I’ve just placed an order for a pack of these “Alfa 9dBi WiFi Booster RP-TNC High-Gain Screw-On OMNI-Directional Swivel Antenna”. I will be putting them on my Linksys by Cisco WRT54GL Wireless-G Broadband Router which I’ve got set up as a public hotspot.
I still need to tweak the iptables rules on the hotspot a tad, as the way it stands at the moment my entire network is visible to anybody connecting to the wifi hotspot. I do have firewalls on my computers, but I have other devices such as an HD HomeRun digital TV tuner and my Sky+HD box connected to the network, and I’m unsure as to their security credentials. Hopyfully I can set things up so that my entire network is blocked except my caching router, which is running a version of the Squid web cache on a custom gentoo Linux box.
Another thing I want to investigate is chillispot on my dd-wrt firmware allowing access via IPv6 the new addressing scheme which is due to replace all current internet addresses. I have already IPv6-enabled my LAN, but the addresses aren’t forwarded onto “clients” on the hotspot yet, and won’t be until I can be sure that things will carry on working correctly with the captive portal login system.
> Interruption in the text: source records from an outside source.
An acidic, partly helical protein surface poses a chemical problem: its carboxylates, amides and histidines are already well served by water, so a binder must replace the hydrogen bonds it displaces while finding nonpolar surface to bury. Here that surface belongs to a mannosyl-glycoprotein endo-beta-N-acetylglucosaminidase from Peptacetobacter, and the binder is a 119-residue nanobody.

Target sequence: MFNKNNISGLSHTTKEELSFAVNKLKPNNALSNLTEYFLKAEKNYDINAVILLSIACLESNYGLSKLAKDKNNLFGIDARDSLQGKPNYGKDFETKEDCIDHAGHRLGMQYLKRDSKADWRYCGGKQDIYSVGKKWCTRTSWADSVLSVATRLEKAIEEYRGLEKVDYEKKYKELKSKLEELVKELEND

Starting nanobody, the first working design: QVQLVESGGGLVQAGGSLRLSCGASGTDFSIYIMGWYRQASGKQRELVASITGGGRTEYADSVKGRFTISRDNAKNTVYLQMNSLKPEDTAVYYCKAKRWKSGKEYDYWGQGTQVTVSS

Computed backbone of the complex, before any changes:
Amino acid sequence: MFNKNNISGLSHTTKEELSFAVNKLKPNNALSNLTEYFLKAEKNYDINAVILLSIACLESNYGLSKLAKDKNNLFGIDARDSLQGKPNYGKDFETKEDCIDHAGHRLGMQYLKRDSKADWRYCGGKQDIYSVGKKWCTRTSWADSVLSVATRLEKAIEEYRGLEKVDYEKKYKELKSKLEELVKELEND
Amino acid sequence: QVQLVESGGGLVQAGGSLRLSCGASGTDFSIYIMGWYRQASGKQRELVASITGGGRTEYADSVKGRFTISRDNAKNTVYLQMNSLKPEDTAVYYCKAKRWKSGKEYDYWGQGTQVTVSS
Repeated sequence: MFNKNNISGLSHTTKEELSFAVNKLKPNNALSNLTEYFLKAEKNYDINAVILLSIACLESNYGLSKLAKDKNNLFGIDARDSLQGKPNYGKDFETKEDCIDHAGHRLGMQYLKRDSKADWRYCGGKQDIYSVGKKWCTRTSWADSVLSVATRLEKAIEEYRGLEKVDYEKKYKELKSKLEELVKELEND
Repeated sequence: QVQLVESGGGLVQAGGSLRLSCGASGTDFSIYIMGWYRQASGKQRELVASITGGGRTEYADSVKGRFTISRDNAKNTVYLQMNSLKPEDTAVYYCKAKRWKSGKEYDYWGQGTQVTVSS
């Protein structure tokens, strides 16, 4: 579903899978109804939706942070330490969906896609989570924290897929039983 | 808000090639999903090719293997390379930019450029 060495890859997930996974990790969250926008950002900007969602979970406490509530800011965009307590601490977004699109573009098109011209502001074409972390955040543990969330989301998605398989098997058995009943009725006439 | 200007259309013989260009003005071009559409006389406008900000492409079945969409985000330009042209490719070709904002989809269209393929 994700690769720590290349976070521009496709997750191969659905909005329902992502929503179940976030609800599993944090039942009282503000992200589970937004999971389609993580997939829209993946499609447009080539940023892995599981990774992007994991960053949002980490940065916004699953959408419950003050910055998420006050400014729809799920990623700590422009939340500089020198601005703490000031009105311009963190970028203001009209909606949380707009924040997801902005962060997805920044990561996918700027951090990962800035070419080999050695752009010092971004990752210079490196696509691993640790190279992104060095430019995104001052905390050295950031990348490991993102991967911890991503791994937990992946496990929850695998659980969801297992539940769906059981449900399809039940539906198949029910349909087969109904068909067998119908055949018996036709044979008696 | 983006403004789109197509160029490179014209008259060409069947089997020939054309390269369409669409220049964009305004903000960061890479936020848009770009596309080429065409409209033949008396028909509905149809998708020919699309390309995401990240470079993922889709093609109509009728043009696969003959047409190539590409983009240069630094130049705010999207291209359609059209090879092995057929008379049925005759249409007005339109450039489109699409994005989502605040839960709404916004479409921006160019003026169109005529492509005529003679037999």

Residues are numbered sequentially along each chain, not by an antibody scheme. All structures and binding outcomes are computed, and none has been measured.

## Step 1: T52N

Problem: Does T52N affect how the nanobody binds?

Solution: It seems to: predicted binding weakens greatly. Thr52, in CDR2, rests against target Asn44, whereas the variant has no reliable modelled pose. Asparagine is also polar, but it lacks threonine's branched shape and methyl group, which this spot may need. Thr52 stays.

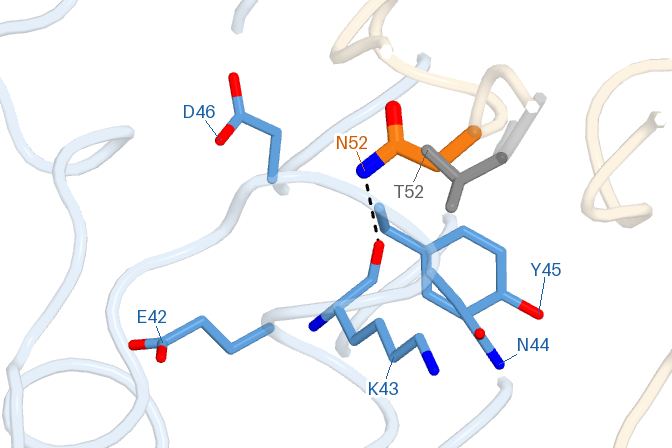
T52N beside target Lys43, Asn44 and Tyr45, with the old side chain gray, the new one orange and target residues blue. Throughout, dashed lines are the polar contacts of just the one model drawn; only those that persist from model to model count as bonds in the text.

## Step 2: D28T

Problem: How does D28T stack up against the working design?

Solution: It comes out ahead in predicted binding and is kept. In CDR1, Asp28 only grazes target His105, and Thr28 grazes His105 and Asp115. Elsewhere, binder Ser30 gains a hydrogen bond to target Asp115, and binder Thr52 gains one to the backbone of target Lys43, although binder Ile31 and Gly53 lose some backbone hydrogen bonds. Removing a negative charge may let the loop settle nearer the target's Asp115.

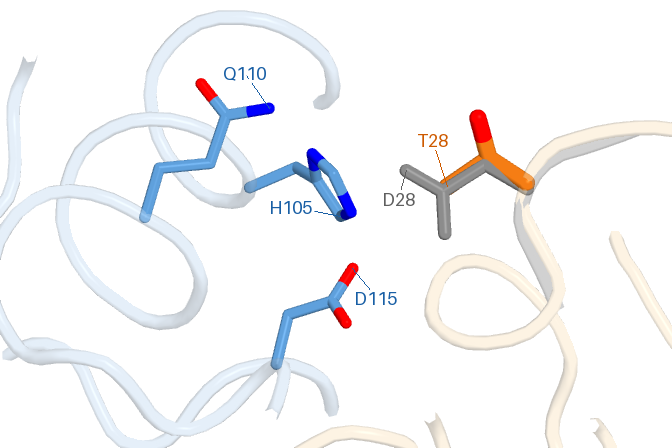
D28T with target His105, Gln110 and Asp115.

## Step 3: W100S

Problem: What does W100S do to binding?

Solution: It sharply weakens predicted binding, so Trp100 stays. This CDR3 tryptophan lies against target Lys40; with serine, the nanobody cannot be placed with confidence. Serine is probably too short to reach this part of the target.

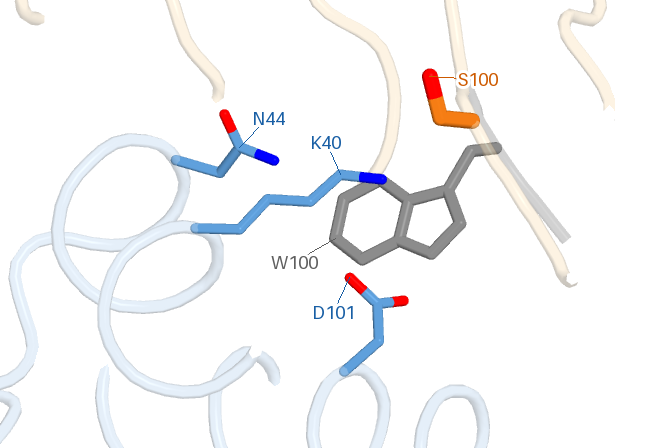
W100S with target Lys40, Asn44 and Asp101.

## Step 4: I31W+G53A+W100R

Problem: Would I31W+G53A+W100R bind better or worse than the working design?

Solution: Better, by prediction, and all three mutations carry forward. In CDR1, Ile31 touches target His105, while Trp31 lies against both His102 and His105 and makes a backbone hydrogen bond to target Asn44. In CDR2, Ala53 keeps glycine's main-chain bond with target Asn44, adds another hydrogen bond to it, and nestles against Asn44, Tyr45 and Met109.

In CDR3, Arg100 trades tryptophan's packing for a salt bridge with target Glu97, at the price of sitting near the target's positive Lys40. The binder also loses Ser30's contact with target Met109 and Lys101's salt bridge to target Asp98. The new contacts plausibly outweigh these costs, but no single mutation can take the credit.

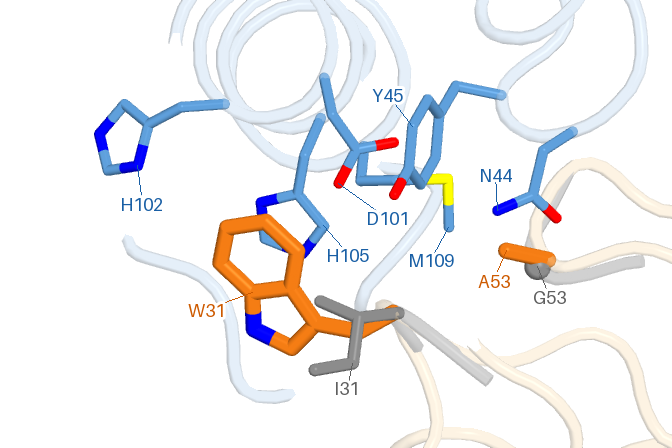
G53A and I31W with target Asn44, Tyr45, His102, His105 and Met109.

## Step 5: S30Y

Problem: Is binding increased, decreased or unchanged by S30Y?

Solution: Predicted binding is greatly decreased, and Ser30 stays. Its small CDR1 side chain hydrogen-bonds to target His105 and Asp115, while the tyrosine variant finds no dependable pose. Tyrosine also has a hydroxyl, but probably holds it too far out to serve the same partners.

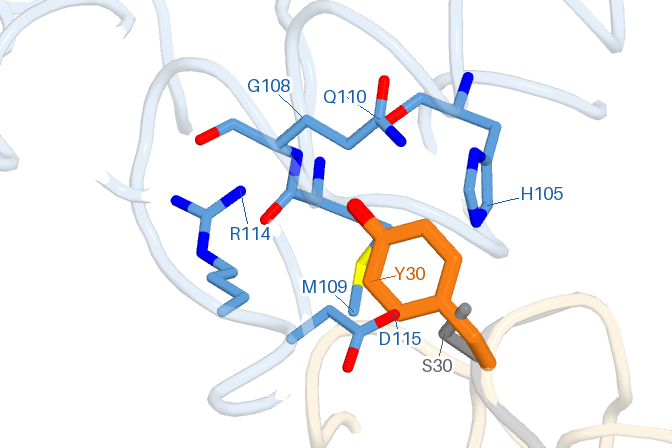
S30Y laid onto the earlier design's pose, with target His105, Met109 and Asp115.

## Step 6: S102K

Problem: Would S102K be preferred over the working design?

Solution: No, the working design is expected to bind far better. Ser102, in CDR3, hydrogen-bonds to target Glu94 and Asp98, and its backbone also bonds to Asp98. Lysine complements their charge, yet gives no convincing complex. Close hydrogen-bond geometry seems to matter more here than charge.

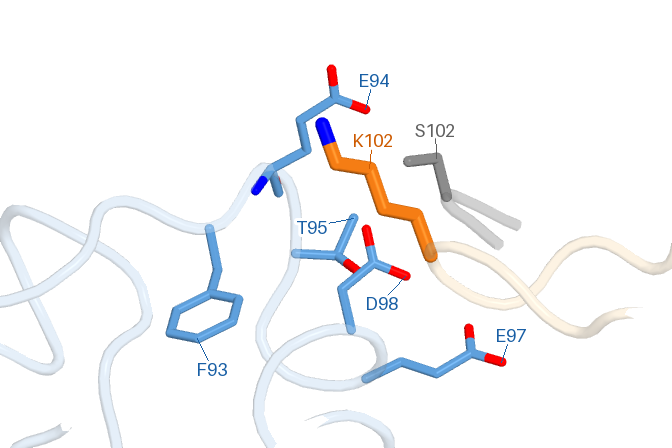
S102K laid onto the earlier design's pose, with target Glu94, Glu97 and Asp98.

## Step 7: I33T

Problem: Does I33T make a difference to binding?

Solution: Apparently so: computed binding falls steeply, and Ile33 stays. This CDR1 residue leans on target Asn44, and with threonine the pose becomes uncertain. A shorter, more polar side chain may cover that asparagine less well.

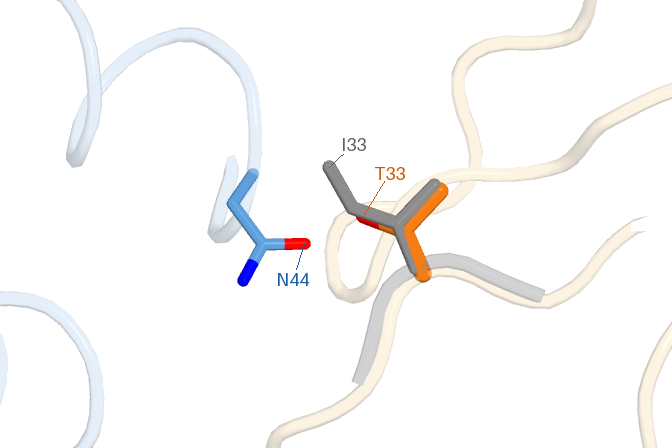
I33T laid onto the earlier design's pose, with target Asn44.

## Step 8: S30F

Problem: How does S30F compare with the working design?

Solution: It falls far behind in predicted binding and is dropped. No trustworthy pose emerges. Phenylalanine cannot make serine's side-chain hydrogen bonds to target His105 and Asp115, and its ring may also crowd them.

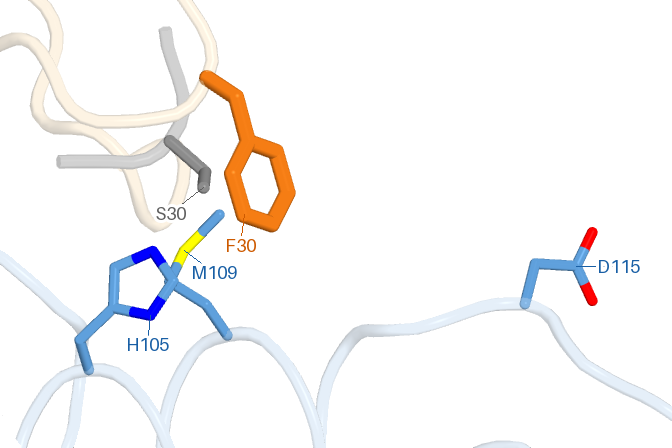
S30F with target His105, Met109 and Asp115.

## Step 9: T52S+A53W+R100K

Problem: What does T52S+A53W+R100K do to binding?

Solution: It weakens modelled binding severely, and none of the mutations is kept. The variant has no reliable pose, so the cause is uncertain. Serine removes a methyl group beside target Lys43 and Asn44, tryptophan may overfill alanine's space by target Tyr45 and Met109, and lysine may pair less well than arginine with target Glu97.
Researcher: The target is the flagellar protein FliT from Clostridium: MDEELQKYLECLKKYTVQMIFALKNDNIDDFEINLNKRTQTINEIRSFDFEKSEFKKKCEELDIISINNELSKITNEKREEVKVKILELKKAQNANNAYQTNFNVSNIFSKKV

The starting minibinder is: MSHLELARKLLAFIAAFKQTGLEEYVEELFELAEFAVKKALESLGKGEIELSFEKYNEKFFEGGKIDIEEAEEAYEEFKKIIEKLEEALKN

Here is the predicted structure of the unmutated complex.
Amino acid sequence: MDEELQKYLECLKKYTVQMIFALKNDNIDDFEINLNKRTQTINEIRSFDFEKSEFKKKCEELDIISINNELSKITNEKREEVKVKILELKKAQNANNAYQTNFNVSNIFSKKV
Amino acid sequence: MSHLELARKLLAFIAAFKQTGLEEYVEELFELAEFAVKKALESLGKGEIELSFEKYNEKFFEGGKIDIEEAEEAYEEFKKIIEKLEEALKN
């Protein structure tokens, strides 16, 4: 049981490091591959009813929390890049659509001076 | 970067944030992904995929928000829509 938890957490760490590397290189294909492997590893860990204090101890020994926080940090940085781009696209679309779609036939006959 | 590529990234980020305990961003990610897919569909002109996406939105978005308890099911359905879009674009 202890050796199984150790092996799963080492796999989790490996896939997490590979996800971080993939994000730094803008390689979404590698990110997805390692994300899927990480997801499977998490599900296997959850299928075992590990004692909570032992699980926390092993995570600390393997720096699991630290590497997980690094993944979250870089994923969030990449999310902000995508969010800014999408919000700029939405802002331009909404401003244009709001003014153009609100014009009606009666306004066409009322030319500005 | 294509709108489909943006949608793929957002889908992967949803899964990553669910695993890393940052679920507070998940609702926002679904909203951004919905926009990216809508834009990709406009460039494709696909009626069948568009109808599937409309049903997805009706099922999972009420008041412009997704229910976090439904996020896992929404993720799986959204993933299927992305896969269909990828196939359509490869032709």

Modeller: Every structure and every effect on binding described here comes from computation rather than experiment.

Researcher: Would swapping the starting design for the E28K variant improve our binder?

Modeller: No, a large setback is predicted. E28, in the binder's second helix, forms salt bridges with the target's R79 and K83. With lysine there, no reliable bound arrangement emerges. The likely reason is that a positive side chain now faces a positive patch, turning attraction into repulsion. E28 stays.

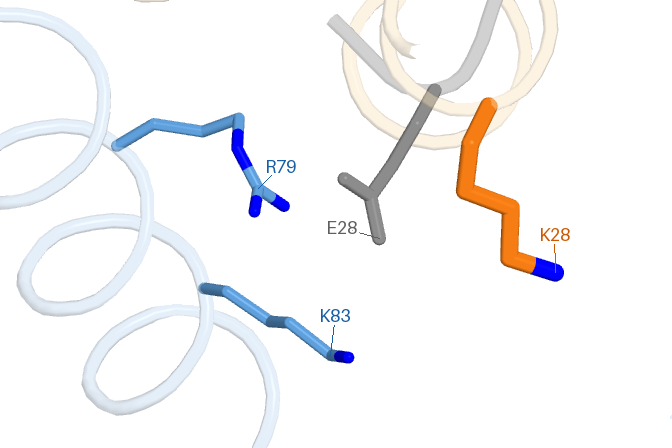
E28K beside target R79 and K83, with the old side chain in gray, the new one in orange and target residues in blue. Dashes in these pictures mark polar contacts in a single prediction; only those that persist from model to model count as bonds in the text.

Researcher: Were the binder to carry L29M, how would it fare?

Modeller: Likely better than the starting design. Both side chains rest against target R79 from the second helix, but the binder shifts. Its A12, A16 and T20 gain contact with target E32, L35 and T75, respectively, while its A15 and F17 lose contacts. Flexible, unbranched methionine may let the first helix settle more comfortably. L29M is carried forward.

The following is not an actual quote but my own musings on IPv6 which don’t fit the flow of this entry:
The reason we need to switch is due to the way the current system was designed with addresses being 32Bits in length meaning that there is approximately 4billion(?) addresses available which we are fast running out of. Some reports say that early 2011 will be crunch time when the number of available IPv4 addresses is completely exhausted. IPv6 on the other hand uses 128bits for it’s addresses which makes for enough addresses for every man, woman, child, dog, cat, horse to have a unique number and still only using a fraction of the vast amount available. – the actual number is nearly 34 followed by 37 zeros! or in engineer speak “3.4 multiplied by 10 to the power of 38”, which is just huge!:
In fact, wiki says: “In another perspective, this is the same number of .. addresses per person as the number of atoms in a metric ton of carbon.”, but that’s wiki, so it could be wrong.
Lucy Llewellyn
Edit: The new antennas are now installed and appear to be operational.